The Lecture and Symposium are in memory of James K. Knowles, William J. Keenan, Jr. Professor of Applied Mechanics, Emeritus, who passed away on November 1, 2009. He is well known for his research contributions to the theory of nonlinear elasticity and the mathematical theories of materials and structures. Dr. Knowles inspired and influenced generations of students and scholars and authored over one hundred journal publications, as well as a textbook for graduate students entitled Linear Vector Spaces and Cartesian Tensors (Oxford University Press).
The Lecture and Symposium will be held annually and are made possible by the Division of Engineering and Applied Science and the support of family, friends and colleagues through donations to the James K. Knowles Memorial Fund.
James K. Knowles Lecture
Pierre M. Suquet, Senior Researcher, National Center for Scientific Research in Marseille
Model Reduction in Multiscale Problems Focusing on Polar Ice
Solid materials are, by nature or by construction, multiscale objects.

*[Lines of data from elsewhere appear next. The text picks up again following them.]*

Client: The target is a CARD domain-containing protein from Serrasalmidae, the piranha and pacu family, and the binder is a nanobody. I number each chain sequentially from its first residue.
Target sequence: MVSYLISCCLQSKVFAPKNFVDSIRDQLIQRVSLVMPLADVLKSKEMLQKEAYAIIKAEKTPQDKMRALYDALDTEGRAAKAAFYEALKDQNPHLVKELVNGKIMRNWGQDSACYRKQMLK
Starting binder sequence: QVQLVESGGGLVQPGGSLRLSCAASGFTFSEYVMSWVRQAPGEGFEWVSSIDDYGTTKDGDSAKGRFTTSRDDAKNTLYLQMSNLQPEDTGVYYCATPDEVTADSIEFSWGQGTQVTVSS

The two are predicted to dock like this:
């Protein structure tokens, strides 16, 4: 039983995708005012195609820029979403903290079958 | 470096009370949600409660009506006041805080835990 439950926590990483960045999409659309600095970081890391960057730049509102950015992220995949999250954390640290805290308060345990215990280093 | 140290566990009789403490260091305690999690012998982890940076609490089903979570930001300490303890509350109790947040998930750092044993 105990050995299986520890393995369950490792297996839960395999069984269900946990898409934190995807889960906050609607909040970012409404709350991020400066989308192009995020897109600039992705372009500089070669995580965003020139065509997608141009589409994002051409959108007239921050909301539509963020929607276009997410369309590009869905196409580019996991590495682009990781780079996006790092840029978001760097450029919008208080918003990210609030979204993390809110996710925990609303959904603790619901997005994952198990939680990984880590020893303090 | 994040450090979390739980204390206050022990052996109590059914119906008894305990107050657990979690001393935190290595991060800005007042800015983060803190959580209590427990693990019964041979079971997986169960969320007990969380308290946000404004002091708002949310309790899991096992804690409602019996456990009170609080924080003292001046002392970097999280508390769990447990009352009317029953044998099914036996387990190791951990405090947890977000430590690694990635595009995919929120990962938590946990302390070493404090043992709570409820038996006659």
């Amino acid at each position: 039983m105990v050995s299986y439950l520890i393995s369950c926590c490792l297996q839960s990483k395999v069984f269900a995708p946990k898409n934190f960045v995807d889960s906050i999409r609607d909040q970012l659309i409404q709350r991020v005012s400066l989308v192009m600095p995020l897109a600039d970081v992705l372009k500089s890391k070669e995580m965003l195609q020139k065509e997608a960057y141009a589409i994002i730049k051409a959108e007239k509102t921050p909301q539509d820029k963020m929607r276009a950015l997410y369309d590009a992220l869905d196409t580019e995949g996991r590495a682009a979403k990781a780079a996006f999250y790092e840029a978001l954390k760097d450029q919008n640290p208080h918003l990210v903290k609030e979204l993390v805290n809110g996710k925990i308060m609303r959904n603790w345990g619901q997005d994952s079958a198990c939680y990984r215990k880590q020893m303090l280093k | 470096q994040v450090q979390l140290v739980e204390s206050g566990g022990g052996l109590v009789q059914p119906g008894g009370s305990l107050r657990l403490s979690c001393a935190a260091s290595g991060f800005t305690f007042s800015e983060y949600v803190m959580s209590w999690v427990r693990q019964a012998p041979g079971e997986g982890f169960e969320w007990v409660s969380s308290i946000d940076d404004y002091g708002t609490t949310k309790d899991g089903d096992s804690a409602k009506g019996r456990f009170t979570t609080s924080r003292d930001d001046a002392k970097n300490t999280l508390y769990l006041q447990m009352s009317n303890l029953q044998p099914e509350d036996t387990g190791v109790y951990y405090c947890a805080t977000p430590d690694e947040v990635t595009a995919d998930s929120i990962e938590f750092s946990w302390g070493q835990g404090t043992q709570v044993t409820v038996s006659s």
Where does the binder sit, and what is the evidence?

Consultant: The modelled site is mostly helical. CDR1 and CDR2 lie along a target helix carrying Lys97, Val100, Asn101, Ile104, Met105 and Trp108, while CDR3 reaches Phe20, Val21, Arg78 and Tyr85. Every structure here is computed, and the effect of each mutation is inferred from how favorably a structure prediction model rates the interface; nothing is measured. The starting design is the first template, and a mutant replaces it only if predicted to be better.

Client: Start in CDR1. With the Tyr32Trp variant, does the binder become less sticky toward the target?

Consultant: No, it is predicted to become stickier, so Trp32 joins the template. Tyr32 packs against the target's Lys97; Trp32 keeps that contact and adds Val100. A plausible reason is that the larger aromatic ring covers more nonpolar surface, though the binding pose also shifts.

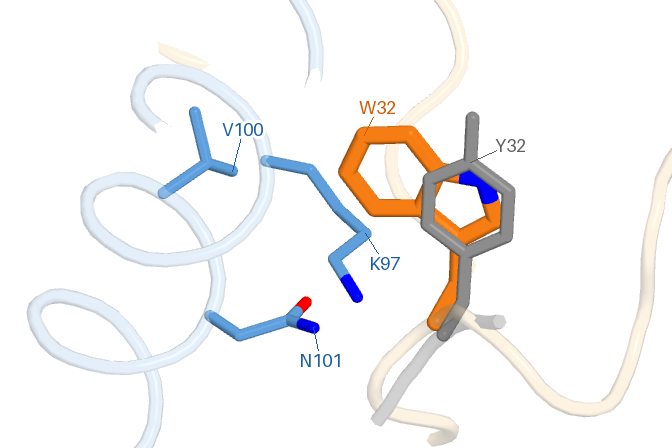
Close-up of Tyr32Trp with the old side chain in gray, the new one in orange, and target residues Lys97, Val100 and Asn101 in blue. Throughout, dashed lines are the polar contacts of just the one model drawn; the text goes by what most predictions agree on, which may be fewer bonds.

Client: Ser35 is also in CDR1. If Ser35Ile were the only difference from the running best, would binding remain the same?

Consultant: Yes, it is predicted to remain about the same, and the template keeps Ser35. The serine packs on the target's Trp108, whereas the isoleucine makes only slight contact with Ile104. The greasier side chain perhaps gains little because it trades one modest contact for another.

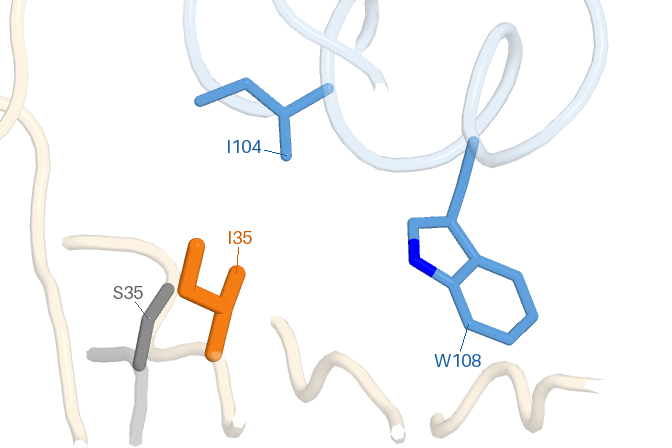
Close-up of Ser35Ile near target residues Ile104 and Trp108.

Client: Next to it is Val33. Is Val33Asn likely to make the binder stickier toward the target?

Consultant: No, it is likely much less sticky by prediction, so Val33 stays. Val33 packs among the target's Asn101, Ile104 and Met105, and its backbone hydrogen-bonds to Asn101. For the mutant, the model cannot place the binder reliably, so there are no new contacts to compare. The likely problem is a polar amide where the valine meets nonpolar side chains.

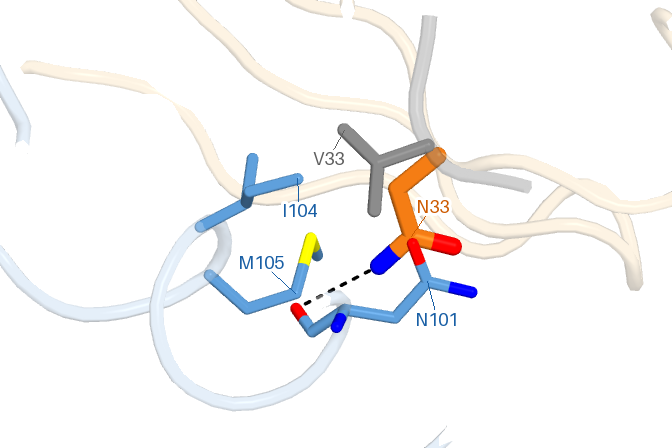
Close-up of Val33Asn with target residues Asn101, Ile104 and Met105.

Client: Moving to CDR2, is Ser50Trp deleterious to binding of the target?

Polycrystalline polar ice is a typical example of such a material with many different scales and will be used to motivate this talk. Understanding the interplay between features at different scales is a challenging intellectual problem, one of those that Jim Knowles would certainly have encouraged young researchers to address, most probably opening the way himself. In many cases it also sheds light on specific aspects of material behavior. Unfortunately, the truth is that there exists no rigorous scale-decoupling in nonlinear problems and the practical answer to such problems involves approximations which are often contradicted by experimental evidence. This talk will survey some recent improvements to these approximations, accounting for instance for field fluctuations in mean-field theories, or using model-reduction techniques inspired by observations made possible by recent progress in experimental techniques or numerical simulations.
Pierre M. Suquet has been a Senior Researcher at the National Center for Scientific Research in Marseille since 1988. He received his BS in Mathematics from the Ecole Normale Supérieure and his PhD in Mechanics from the University Pierre et Marie Curie, both in Paris, before becoming Professor at Montpellier University in 1983. He has also taught at the Ecole Polytechnique in Paris from 1986 to 2008. His research is in the field of theoretical solid mechanics where he is interested in the formulation of constitutive relations for solid materials when several scales interact, especially in composite materials and polycrystals. His work covers mathematical analyses of elastoplasticity, homogenization and bounding techniques for nonlinear composites, spectral methods for micromechanical problems, ductile failure of materials.
He is a member of the French Academy of Sciences since 2004, was awarded the 2006 Koiter medal from the ASME and is on the editorial or advisory board of 5 international scientific journals. He is chair of the French National Committee for Mechanics and will serve, as of January 2014, as Secretary General of Euromech.